**Exercise description:** Search the records below for the word "MVTTAWHQLSATQGTPPGVPPRAPWHPGHFLNRNYLAPMGLSQTNAARLLGVSRRRLHELVRGQRSMTPDTAIRCALVFRSDATFWLALQAAWDNFQAWKLLRSRPGHAPGIR". Copy each line where it occurs.

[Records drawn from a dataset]
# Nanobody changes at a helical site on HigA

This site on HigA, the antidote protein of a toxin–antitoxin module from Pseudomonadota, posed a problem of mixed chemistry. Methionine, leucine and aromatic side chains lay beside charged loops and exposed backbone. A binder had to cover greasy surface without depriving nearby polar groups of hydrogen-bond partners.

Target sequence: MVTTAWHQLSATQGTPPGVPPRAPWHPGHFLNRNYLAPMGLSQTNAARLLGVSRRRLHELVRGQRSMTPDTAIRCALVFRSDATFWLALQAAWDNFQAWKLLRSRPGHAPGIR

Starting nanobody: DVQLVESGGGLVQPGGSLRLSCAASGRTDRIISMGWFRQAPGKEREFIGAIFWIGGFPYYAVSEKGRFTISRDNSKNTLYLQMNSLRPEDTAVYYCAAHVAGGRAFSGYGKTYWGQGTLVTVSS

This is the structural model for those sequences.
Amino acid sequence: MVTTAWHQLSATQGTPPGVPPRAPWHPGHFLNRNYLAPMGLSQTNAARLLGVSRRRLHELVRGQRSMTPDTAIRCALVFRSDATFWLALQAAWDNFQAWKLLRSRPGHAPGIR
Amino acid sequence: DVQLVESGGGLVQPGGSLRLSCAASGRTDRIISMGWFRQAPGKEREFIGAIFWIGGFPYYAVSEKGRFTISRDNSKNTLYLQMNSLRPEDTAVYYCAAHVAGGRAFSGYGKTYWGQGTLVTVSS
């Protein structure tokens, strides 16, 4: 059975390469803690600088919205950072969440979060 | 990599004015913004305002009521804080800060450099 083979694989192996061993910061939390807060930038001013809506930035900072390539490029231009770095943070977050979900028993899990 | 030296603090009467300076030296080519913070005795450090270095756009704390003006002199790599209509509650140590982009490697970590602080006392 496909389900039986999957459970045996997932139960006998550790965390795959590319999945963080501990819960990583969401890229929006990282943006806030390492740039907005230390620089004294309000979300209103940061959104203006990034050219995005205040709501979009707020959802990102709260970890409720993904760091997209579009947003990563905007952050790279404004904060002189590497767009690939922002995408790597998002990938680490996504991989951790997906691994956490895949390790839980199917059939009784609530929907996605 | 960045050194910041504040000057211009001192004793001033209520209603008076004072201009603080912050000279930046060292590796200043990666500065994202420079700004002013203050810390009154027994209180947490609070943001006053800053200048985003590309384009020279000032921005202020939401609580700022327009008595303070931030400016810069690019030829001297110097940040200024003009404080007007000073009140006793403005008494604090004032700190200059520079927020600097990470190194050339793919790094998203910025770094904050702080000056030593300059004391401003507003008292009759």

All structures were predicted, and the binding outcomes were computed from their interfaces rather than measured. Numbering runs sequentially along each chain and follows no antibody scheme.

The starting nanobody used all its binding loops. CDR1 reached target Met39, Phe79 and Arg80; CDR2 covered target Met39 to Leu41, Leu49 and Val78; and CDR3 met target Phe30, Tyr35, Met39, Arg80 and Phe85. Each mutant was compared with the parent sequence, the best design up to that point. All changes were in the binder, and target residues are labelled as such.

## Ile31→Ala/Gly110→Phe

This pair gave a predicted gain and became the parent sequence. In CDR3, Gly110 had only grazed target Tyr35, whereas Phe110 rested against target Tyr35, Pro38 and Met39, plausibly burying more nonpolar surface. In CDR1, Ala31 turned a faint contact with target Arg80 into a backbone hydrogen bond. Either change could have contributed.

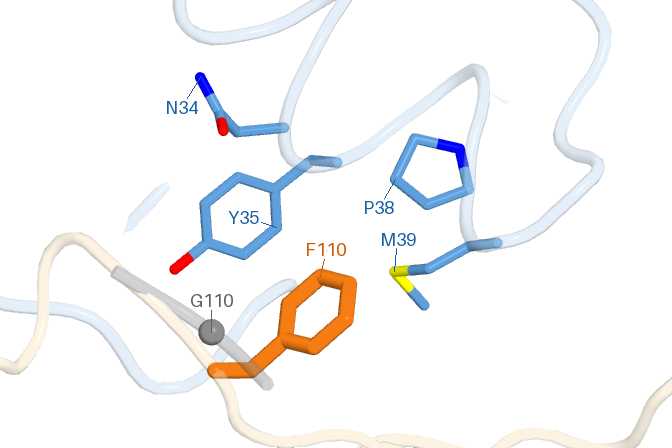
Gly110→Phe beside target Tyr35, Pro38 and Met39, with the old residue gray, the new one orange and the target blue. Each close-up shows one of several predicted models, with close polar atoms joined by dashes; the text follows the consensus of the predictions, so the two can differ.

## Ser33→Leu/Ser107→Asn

**Exercise output:**
Target sequence: MVTTAWHQLSATQGTPPGVPPRAPWHPGHFLNRNYLAPMGLSQTNAARLLGVSRRRLHELVRGQRSMTPDTAIRCALVFRSDATFWLALQAAWDNFQAWKLLRSRPGHAPGIR
Amino acid sequence: MVTTAWHQLSATQGTPPGVPPRAPWHPGHFLNRNYLAPMGLSQTNAARLLGVSRRRLHELVRGQRSMTPDTAIRCALVFRSDATFWLALQAAWDNFQAWKLLRSRPGHAPGIR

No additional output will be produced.